Justin O'Byrne, the lay chairman of the Woodford pastoral council, praised Bishop Kirby, for his delicate handling of the matter. "At the end of the day, they're two consenting adults," he said. "A child has been born, and that's something to be celebrated, not scorned."
The seeming lack of outrage is a reflection of how much Ireland has changed since 1992. In that year, the charismatic and powerful bishop of Galway, Eamonn Casey, was discovered to have fathered a son 17 years before with a divorced American woman and to have used church funds to pay for the boy's education.
The revelations ended Father Casey's career as a bishop and shook the faith of thousands of Irish Catholics.

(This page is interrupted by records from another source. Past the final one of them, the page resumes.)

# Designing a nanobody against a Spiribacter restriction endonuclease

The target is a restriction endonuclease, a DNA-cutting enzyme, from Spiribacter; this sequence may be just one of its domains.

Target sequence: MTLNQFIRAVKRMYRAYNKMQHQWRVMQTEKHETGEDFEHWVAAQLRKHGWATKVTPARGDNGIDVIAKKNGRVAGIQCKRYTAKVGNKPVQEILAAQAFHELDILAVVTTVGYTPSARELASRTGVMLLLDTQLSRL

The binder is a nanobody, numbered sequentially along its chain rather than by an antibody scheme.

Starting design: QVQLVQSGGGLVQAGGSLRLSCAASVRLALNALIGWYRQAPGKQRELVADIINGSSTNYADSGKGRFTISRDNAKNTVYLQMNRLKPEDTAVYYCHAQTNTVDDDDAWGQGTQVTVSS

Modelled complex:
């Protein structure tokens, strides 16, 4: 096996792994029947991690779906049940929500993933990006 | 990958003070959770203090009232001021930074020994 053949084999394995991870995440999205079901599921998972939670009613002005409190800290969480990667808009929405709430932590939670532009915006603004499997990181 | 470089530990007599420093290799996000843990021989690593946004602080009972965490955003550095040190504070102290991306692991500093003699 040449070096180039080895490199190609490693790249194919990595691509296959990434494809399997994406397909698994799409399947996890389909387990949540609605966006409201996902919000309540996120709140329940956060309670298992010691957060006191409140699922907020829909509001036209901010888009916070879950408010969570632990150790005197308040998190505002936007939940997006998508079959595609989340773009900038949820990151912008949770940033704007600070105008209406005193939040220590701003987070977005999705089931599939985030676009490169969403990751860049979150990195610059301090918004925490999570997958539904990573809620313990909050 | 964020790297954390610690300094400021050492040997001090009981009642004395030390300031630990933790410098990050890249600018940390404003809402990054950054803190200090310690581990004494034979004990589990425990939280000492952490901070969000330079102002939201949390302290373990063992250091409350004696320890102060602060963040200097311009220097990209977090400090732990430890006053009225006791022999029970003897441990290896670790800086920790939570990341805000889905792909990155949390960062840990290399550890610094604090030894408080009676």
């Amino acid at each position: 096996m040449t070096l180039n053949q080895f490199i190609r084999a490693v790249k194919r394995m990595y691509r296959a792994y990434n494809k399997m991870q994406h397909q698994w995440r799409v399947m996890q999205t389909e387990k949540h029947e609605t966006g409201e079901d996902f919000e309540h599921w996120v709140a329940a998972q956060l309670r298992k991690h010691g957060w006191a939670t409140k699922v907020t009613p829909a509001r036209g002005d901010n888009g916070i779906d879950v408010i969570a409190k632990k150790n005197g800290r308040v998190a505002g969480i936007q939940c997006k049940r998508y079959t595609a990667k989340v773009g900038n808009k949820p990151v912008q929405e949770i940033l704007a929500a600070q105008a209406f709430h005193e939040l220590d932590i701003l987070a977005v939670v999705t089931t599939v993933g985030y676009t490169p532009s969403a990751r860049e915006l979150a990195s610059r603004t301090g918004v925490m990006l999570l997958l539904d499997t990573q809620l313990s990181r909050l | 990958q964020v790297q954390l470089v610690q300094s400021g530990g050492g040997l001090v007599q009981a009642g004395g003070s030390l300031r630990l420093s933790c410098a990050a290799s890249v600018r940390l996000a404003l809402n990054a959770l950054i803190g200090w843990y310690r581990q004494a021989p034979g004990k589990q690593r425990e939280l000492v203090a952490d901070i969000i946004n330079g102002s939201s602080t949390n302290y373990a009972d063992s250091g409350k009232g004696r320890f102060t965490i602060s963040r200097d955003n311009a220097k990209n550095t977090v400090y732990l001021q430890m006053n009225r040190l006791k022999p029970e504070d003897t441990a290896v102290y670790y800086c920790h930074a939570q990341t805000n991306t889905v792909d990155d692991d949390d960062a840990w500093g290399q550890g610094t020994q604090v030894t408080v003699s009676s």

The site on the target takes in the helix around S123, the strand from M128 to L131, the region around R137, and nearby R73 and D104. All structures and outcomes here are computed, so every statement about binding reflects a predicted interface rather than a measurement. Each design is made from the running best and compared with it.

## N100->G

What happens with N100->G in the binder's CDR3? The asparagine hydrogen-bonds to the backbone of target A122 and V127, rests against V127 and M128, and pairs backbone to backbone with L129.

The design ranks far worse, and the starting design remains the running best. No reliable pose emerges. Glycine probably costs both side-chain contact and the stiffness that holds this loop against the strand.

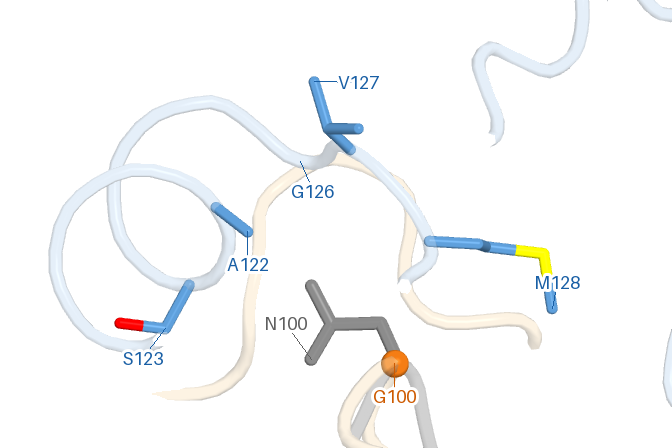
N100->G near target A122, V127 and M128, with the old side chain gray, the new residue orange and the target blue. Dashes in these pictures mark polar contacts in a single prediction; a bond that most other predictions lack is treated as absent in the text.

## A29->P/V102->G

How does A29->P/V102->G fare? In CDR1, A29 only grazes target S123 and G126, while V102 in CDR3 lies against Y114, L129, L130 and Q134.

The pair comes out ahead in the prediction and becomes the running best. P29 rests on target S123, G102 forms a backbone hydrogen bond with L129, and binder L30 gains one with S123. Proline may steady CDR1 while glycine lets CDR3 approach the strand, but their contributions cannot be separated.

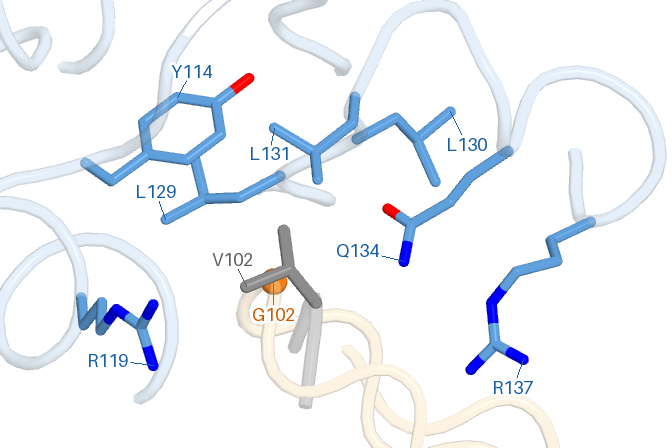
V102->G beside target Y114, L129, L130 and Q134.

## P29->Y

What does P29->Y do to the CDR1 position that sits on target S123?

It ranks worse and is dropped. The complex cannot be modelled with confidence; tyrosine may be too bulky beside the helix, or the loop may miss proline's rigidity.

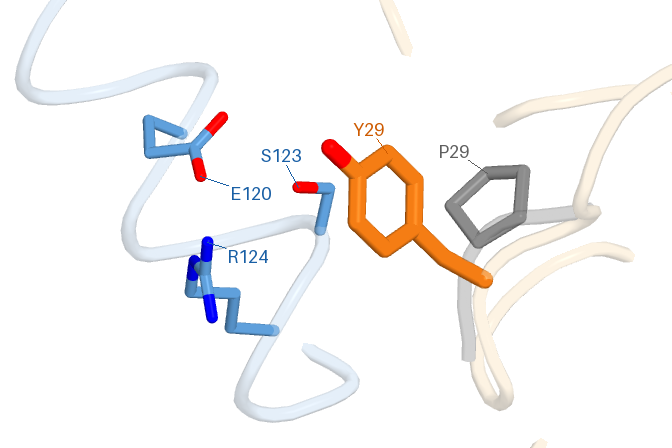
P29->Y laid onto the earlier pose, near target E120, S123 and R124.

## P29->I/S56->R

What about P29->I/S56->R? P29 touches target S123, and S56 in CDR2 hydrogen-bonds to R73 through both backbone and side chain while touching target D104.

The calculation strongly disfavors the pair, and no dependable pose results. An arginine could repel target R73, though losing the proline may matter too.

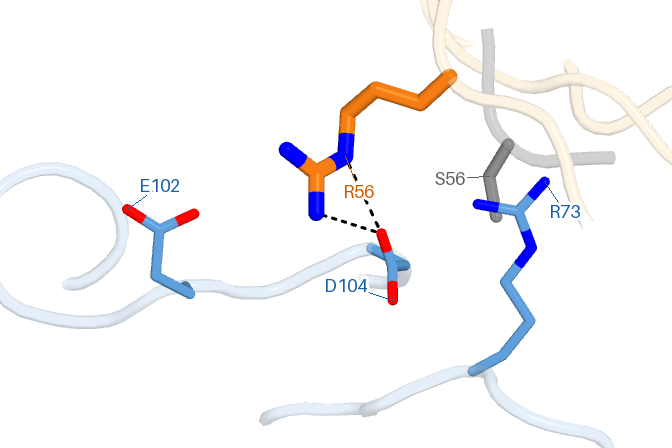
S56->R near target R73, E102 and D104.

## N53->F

And the incident was just the beginning of what was to be a decade of scandals, most notably a wave of sex abuse cases, that effectively ended the church's central role in Irish society.
Supporters of Father Dillane point out that he - unlike Father Casey, who renounced his family, remained a priest and is living out of the country - plans to stay with his new family.
[On Saturday, the current Galway bishop, Martin Drennan, announced that after having spent the years on missions from England to Ecuador, Father Casey would soon resettle in the county, The Associated Press reported.]
Father Dillane, known as "Mossy," served in Texas for 20 years, at a church in San Antonio, before returning to Ireland in the 1990's.
He is known for holding progressive attitudes, exemplified by his refusal to read out the names of donors to a church collection during a Mass for Lent, because doing so would embarrass those who could not afford to contribute. When another priest began to do so in his place, Father Dillane reportedly unplugged the microphone.
Although Father Dillane's case is unlikely to bring a change in the church's central teachings - Pope Benedict XVI has adamantly reaffirmed that the celibacy requirement was not negotiable - it is still an open question whether he will be able to keep both his family and his status as a priest.
A spokesman for the Catholic Church's central press office in Ireland, the Rev. Martin Long, has insisted that Father Dillane's case will remain a local matter.
The case has, however, added to a debate that has been a long-running one in Ireland.
"The clergy themselves need to raise and debate this issue," said Laura Hogan, a lecturer at the Irish School of Ecumenics in Dublin. "The laity don't know how those who actually live with it feel about it."
The practice of celibacy for clergy was introduced in the 12th century to prevent families from inheriting church property. But it took longer to establish among the Catholic hierarchy in Ireland than elsewhere, Ms. Hogan said.
And it is not a new development for churchmen to have children, according to Sean Freyne, professor emeritus of theology at Trinity College, Dublin.
He pointed out that one common Irish surname, McTaggart, is derived from a Gaelic phrase meaning "son of the priest."